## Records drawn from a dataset
----

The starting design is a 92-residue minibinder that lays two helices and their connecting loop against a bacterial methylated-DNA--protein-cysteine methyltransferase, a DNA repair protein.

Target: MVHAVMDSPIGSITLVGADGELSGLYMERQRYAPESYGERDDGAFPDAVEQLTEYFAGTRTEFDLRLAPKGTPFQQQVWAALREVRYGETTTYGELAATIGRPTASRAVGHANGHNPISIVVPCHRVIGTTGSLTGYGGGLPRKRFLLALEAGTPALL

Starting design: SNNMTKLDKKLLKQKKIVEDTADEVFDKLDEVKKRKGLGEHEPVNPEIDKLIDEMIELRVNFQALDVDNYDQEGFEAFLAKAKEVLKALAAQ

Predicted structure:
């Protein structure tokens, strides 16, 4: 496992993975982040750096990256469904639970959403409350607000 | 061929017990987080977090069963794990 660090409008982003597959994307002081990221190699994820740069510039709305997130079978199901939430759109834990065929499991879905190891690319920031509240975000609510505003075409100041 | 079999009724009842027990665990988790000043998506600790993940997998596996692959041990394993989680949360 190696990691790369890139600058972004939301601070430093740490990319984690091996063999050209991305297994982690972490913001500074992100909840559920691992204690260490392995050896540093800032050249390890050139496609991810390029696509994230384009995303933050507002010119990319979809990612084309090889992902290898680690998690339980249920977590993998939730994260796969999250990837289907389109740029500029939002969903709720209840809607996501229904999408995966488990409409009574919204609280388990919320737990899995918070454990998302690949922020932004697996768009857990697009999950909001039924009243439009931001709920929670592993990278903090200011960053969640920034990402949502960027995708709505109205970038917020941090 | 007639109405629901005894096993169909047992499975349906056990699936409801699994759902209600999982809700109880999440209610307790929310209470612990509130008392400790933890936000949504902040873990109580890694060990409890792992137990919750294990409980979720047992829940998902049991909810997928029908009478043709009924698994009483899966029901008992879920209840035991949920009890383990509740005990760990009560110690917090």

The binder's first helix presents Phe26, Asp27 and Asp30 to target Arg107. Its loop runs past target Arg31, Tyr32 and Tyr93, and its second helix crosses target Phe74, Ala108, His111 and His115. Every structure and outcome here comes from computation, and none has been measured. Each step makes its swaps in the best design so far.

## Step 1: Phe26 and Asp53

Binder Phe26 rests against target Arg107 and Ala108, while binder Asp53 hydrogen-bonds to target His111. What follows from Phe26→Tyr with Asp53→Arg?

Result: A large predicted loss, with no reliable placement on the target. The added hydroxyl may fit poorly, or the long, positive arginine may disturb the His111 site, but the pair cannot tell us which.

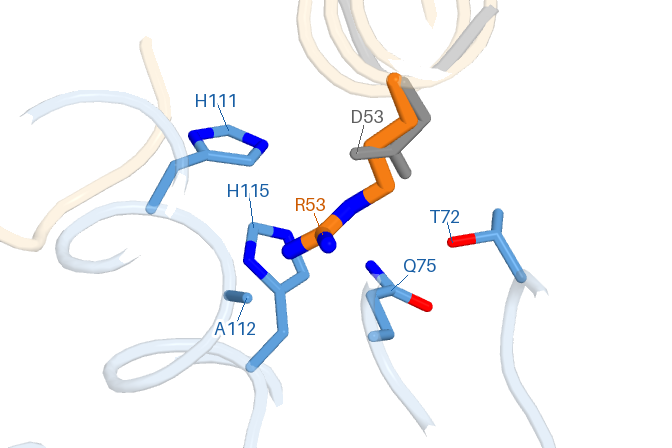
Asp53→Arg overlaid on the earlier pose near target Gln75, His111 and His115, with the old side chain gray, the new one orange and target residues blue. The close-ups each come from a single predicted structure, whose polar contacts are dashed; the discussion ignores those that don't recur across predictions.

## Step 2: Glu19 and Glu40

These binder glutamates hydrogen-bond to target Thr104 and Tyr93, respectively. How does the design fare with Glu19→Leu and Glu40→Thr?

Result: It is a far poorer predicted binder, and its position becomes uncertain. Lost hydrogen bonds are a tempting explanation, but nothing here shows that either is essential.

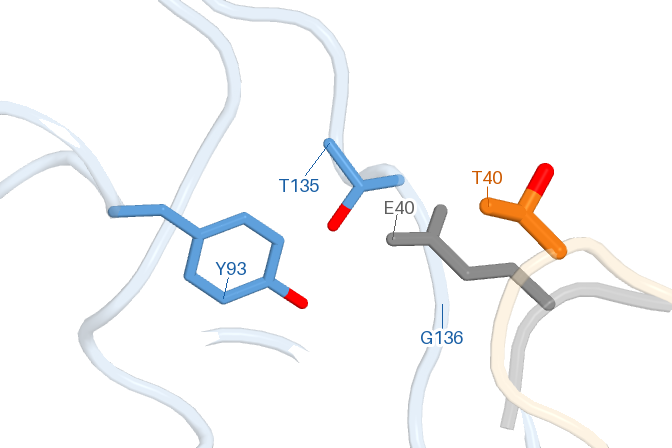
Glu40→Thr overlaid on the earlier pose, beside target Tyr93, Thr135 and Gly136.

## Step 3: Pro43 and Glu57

----

If a line of the records above contains the word "that", count it; give only the total.

## Exercise result
3